はじめに
桜が散り、暖かくなってくる4月。釣りには絶好のシーズンですが、同時に花粉と黄砂のダブルピークを迎える時期でもあります。屋外で長時間過ごす海上釣り堀は、この影響をまともに受けるレジャーのひとつです。
「目がかゆくて集中できない」「タックルが砂っぽい」——そんな経験がある方も多いはず。本記事では、4月特有の花粉・黄砂対策を、釣行前・当日・帰宅後に分けて整理します。
なぜ4月は花粉・黄砂の影響を受けやすいのか
スギ・ヒノキ花粉の飛散ピーク
地域差はありますが、ヒノキ花粉は3月下旬〜4月にピークを迎える地域が多く、海沿いであっても風に乗って大量に飛散します。
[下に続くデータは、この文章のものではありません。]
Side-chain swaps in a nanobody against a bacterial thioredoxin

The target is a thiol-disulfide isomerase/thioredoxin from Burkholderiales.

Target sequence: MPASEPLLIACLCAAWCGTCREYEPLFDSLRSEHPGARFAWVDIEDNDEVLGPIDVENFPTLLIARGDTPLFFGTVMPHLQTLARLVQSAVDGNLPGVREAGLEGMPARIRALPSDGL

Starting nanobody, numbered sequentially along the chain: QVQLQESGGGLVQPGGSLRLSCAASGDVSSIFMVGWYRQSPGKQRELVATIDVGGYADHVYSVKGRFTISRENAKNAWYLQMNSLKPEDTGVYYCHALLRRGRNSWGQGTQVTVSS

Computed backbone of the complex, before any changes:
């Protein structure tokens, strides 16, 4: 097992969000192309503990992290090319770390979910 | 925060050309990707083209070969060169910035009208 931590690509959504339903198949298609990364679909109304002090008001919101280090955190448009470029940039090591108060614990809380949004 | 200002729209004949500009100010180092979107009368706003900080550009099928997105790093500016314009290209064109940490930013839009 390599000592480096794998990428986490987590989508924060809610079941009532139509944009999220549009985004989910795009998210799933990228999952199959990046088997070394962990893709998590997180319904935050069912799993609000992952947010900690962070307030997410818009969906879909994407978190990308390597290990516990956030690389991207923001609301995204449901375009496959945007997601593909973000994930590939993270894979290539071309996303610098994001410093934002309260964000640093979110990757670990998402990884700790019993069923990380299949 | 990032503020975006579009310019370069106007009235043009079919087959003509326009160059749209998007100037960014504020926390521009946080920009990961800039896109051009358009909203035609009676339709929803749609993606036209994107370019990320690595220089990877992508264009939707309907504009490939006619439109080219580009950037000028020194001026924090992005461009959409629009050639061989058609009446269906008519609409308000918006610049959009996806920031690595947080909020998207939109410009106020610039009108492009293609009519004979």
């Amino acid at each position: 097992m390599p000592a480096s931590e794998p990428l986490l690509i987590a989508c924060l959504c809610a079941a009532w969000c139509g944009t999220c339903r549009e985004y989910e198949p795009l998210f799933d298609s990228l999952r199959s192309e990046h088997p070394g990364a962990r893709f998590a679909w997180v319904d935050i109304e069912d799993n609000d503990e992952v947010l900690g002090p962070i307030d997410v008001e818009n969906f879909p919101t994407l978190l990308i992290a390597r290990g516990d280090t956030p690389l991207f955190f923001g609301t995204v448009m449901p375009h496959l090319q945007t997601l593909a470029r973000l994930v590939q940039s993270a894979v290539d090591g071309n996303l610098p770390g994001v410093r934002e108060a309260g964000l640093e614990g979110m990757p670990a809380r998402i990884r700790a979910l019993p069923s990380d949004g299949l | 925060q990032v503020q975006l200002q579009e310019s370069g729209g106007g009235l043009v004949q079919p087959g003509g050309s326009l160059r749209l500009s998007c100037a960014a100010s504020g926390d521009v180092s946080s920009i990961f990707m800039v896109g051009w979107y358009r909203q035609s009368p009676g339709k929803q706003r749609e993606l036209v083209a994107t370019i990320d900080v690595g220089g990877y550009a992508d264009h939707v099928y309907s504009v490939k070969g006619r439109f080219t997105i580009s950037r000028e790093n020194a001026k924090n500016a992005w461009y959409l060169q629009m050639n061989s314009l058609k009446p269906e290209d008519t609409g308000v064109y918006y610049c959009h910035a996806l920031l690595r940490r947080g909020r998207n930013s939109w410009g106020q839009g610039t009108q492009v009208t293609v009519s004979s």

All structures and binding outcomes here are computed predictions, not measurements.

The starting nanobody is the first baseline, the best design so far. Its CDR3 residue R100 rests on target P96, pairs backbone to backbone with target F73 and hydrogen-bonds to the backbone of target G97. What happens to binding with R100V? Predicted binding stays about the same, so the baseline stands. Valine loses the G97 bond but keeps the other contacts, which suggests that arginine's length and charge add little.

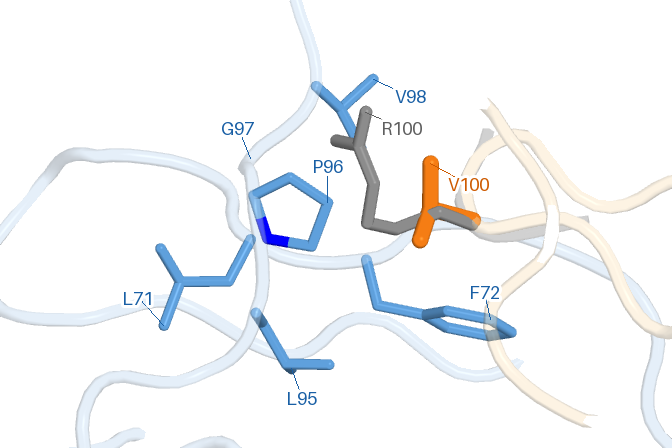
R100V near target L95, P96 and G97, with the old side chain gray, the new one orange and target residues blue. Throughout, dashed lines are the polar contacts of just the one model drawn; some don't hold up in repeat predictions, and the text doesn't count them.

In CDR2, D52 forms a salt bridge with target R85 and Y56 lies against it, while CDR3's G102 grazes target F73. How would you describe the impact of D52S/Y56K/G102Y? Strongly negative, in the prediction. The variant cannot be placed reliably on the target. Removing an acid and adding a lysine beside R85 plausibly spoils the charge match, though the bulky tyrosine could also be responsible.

水面が近い海上釣り堀は風を遮るものが少なく、陸の釣り場以上に花粉を浴びやすい環境です。
黄砂と水面の照り返し
黄砂が飛来すると大気中の微粒子が増え、太陽光が乱反射しやすくなります。これにより水面の照り返しが普段以上に強く感じられ、ウキやアタリが見えにくくなることがあります。
風向き・天気との関係
| 条件 | 花粉・黄砂への影響 | 釣行への影響 |
|---|---|---|
| 晴れ・乾燥・北風や西風 | 飛散量が多い | 目・喉への刺激が強い |
| 雨上がり直後 | 花粉が地面に落ち着く | 比較的快適 |
| 黄砂注意報発令日 | 視界が霞むことも | 遠投・遠くのアタリが見えにくい |
雨上がりの翌日は花粉が洗い流されているため、体質的に花粉症が辛い人は雨上がりの釣行を狙うのもひとつの手です。
視界対策:サングラスと帽子
偏光サングラスは花粉対策にも有効
水面の照り返しを抑える偏光サングラスは、本来はアタリを見やすくするためのアイテムですが、目に入る花粉・砂埃をブロックする効果もあります。すでにお持ちの方も、4月は普段以上に着用を意識してみてください。
帽子のつばで上方向をガード
風で舞い上がる花粉や砂埃は、上空からも降ってきます。つばの広い帽子をサングラスと併用することで、目に入る量をさらに減らせます。
呼吸器対策:マスクと喉のケア
集中力を切らさないマスク選び
長時間のマスク着用は息苦しさにつながることもありますが、花粉症の症状が強く出る人ほど、釣行中の集中力低下が大きい傾向があります。立体型・耳が痛くなりにくいタイプなど、自分に合ったマスクを選んでおきましょう。
のど飴・水分補給
潮風と花粉で喉が乾燥しやすくなります。のど飴や水分をこまめに摂ることで、咳き込みによる仕掛けミスを防げます。
タックル・装備の黄砂対策
釣行後はタックルを軽く拭く
黄砂を含んだ砂埃はリールのベアリングやガイドに入り込むと、巻き心地の悪化や糸鳴りの原因になります。釣行後は乾いたタオルで竿・リールを軽く拭く習慣をつけておくと、道具の寿命が変わります。
車内への持ち込みを減らす
着替えやタオルを車内に常備し、釣行後に上着だけでも着替えてから乗車すると、車内に花粉・砂埃を持ち込みにくくなります。
釣行計画のコツ
- 黄砂注意報・花粉飛散情報を前日にチェックする
- 飛散量が特に多い日は午前中の早い時間帯を狙う(気温上昇とともに飛散量が増える傾向)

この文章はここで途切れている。